## Directions for this task
From the listing below, pick out each line with the word "acid".

━━━ Dataset extract

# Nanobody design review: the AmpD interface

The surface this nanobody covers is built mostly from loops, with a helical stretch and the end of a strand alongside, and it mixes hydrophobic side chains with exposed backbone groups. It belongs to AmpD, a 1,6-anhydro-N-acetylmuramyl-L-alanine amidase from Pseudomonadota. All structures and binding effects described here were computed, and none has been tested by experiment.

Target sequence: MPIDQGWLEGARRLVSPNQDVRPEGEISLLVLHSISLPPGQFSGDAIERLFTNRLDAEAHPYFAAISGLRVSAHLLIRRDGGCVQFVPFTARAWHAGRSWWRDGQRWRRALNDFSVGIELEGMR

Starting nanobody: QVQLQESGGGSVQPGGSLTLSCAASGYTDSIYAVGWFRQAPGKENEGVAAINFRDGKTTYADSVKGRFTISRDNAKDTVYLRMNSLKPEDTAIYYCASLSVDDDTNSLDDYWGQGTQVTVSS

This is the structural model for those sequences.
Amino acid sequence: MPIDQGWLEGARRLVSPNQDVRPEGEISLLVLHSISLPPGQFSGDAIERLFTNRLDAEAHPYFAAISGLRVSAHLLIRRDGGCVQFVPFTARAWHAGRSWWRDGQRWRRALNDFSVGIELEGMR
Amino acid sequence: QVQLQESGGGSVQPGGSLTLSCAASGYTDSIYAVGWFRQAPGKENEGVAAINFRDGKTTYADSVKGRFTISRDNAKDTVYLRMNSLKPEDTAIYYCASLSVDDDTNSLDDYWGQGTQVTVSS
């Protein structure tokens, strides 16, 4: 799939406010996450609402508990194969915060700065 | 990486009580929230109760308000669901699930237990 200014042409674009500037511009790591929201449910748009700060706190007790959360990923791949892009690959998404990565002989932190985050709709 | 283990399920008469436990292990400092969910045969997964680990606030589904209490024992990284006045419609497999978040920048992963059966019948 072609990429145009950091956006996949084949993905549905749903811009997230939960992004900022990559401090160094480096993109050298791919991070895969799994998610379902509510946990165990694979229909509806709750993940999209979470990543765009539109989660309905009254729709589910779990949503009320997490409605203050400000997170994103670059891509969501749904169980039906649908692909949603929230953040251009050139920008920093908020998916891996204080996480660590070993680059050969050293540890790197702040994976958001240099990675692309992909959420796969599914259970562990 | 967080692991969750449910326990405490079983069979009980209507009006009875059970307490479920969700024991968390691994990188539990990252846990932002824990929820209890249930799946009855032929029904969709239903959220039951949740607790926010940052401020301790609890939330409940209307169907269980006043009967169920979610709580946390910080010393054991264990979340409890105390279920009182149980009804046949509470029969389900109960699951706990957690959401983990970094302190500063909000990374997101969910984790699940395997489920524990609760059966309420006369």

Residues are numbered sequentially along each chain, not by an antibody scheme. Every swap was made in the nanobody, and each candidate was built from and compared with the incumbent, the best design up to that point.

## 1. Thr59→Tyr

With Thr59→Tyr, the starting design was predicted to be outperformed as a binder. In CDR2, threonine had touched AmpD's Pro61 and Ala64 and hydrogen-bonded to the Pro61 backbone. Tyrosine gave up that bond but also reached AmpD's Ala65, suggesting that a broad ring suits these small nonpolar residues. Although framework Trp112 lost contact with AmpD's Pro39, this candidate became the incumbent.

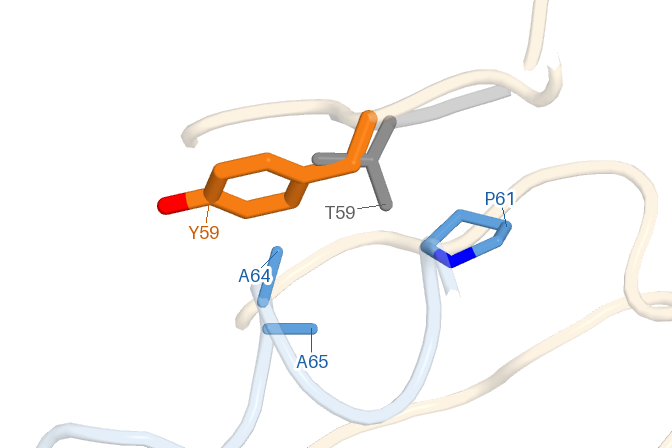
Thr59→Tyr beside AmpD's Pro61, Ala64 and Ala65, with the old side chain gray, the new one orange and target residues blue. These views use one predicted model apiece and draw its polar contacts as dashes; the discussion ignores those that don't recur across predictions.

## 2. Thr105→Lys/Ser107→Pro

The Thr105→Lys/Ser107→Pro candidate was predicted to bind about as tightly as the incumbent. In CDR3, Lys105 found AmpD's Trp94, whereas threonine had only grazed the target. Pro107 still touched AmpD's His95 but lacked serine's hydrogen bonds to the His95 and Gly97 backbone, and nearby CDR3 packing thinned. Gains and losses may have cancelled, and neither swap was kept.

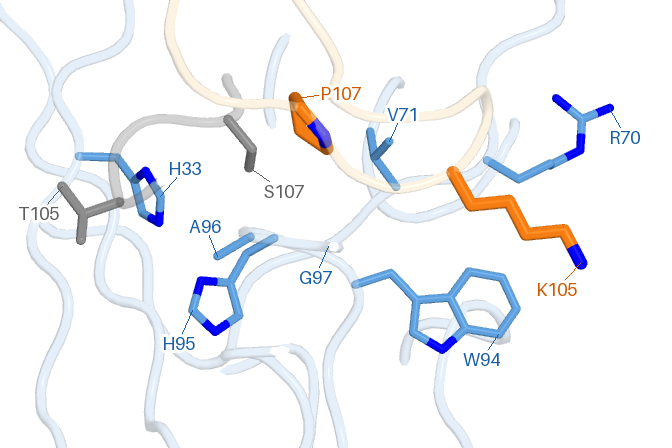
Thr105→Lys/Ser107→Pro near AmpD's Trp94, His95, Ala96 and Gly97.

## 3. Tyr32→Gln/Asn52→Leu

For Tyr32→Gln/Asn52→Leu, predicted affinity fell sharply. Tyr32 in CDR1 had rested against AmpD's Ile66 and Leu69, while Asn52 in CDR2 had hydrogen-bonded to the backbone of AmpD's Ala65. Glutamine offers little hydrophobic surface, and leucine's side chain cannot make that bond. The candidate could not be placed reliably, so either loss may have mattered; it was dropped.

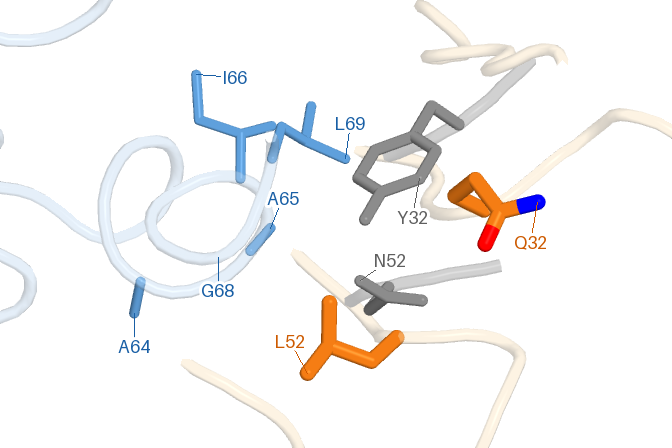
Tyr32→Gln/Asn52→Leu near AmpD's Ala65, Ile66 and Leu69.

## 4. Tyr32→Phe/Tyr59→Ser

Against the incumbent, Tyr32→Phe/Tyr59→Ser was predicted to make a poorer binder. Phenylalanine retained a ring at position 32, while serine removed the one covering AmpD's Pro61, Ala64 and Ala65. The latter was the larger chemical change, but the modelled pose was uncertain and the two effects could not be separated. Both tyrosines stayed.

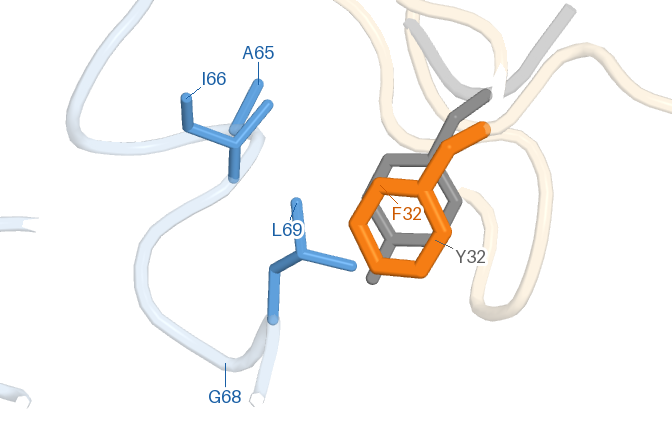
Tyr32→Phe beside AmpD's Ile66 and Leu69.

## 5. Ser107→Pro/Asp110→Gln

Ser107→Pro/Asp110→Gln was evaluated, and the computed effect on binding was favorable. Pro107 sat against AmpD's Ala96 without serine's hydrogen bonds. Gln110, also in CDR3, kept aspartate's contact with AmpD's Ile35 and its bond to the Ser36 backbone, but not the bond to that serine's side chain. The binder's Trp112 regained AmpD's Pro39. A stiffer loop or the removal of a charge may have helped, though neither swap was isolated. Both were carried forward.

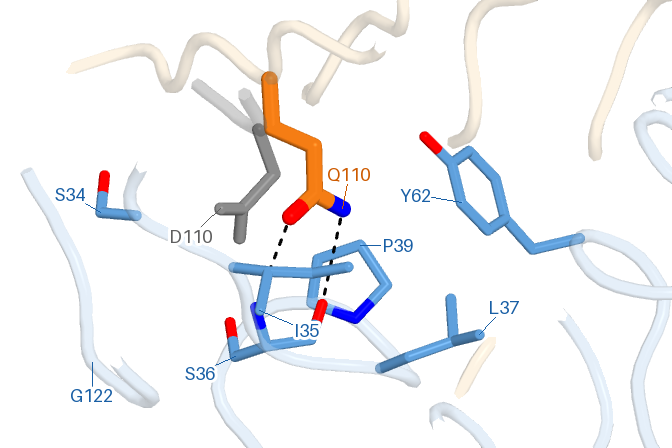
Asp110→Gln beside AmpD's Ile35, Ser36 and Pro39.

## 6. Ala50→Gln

━━━━━━

## Task output
Amino acid sequence: MPIDQGWLEGARRLVSPNQDVRPEGEISLLVLHSISLPPGQFSGDAIERLFTNRLDAEAHPYFAAISGLRVSAHLLIRRDGGCVQFVPFTARAWHAGRSWWRDGQRWRRALNDFSVGIELEGMR
Amino acid sequence: QVQLQESGGGSVQPGGSLTLSCAASGYTDSIYAVGWFRQAPGKENEGVAAINFRDGKTTYADSVKGRFTISRDNAKDTVYLRMNSLKPEDTAIYYCASLSVDDDTNSLDDYWGQGTQVTVSS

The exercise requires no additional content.